## Assigned task
Leave every picture out, then reproduce the rest of the listing exactly.

## Data to use
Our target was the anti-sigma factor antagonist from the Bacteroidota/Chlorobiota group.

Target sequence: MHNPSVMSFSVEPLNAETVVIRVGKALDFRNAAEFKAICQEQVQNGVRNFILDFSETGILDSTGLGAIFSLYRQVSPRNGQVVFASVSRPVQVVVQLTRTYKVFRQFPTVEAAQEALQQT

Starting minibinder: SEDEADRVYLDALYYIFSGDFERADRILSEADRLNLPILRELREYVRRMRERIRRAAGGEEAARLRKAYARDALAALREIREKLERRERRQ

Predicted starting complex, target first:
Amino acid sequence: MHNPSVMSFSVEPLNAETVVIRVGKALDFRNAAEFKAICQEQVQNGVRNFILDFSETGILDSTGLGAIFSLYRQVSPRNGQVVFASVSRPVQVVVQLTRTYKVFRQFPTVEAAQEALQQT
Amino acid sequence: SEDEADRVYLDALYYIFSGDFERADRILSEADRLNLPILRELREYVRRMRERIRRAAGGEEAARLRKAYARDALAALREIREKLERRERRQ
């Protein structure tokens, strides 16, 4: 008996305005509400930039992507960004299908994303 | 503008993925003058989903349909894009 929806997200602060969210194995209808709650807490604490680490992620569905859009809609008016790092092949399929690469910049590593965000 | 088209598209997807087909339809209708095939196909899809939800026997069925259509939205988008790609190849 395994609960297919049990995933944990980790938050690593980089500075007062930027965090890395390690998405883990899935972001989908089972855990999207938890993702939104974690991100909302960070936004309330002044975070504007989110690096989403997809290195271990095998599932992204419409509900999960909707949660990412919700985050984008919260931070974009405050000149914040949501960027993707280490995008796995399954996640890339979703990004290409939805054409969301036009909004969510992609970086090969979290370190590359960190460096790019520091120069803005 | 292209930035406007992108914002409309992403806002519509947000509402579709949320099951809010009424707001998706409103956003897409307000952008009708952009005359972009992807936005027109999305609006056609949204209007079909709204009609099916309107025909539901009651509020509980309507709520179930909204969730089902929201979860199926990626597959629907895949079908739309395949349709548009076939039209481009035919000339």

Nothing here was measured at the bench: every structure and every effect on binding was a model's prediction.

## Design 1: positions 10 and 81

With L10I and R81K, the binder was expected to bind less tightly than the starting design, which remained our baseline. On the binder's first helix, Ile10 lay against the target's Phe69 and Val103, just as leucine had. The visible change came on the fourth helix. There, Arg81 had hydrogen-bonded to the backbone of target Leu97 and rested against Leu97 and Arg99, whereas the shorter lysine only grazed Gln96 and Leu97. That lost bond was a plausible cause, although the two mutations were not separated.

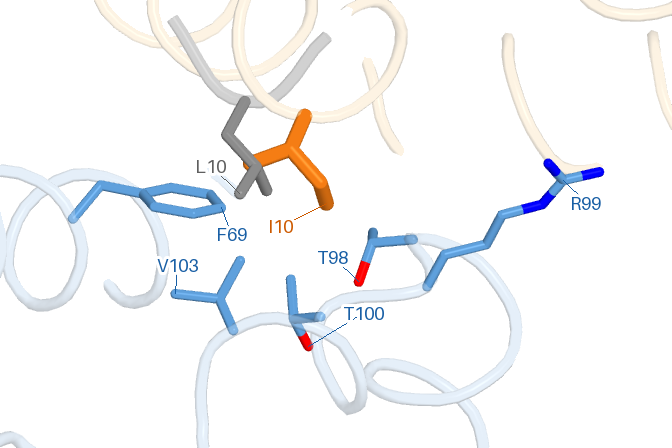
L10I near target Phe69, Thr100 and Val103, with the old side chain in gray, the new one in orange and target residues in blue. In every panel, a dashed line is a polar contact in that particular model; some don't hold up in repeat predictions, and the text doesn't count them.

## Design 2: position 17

## Written solution
Our target was the anti-sigma factor antagonist from the Bacteroidota/Chlorobiota group.

Target sequence: MHNPSVMSFSVEPLNAETVVIRVGKALDFRNAAEFKAICQEQVQNGVRNFILDFSETGILDSTGLGAIFSLYRQVSPRNGQVVFASVSRPVQVVVQLTRTYKVFRQFPTVEAAQEALQQT

Starting minibinder: SEDEADRVYLDALYYIFSGDFERADRILSEADRLNLPILRELREYVRRMRERIRRAAGGEEAARLRKAYARDALAALREIREKLERRERRQ

Predicted starting complex, target first:
Amino acid sequence: MHNPSVMSFSVEPLNAETVVIRVGKALDFRNAAEFKAICQEQVQNGVRNFILDFSETGILDSTGLGAIFSLYRQVSPRNGQVVFASVSRPVQVVVQLTRTYKVFRQFPTVEAAQEALQQT
Amino acid sequence: SEDEADRVYLDALYYIFSGDFERADRILSEADRLNLPILRELREYVRRMRERIRRAAGGEEAARLRKAYARDALAALREIREKLERRERRQ
């Protein structure tokens, strides 16, 4: 008996305005509400930039992507960004299908994303 | 503008993925003058989903349909894009 929806997200602060969210194995209808709650807490604490680490992620569905859009809609008016790092092949399929690469910049590593965000 | 088209598209997807087909339809209708095939196909899809939800026997069925259509939205988008790609190849 395994609960297919049990995933944990980790938050690593980089500075007062930027965090890395390690998405883990899935972001989908089972855990999207938890993702939104974690991100909302960070936004309330002044975070504007989110690096989403997809290195271990095998599932992204419409509900999960909707949660990412919700985050984008919260931070974009405050000149914040949501960027993707280490995008796995399954996640890339979703990004290409939805054409969301036009909004969510992609970086090969979290370190590359960190460096790019520091120069803005 | 292209930035406007992108914002409309992403806002519509947000509402579709949320099951809010009424707001998706409103956003897409307000952008009708952009005359972009992807936005027109999305609006056609949204209007079909709204009609099916309107025909539901009651509020509980309507709520179930909204969730089902929201979860199926990626597959629907895949079908739309395949349709548009076939039209481009035919000339």

Nothing here was measured at the bench: every structure and every effect on binding was a model's prediction.

## Design 1: positions 10 and 81

With L10I and R81K, the binder was expected to bind less tightly than the starting design, which remained our baseline. On the binder's first helix, Ile10 lay against the target's Phe69 and Val103, just as leucine had. The visible change came on the fourth helix. There, Arg81 had hydrogen-bonded to the backbone of target Leu97 and rested against Leu97 and Arg99, whereas the shorter lysine only grazed Gln96 and Leu97. That lost bond was a plausible cause, although the two mutations were not separated.

L10I near target Phe69, Thr100 and Val103, with the old side chain in gray, the new one in orange and target residues in blue. In every panel, a dashed line is a polar contact in that particular model; some don't hold up in repeat predictions, and the text doesn't count them.

## Design 2: position 17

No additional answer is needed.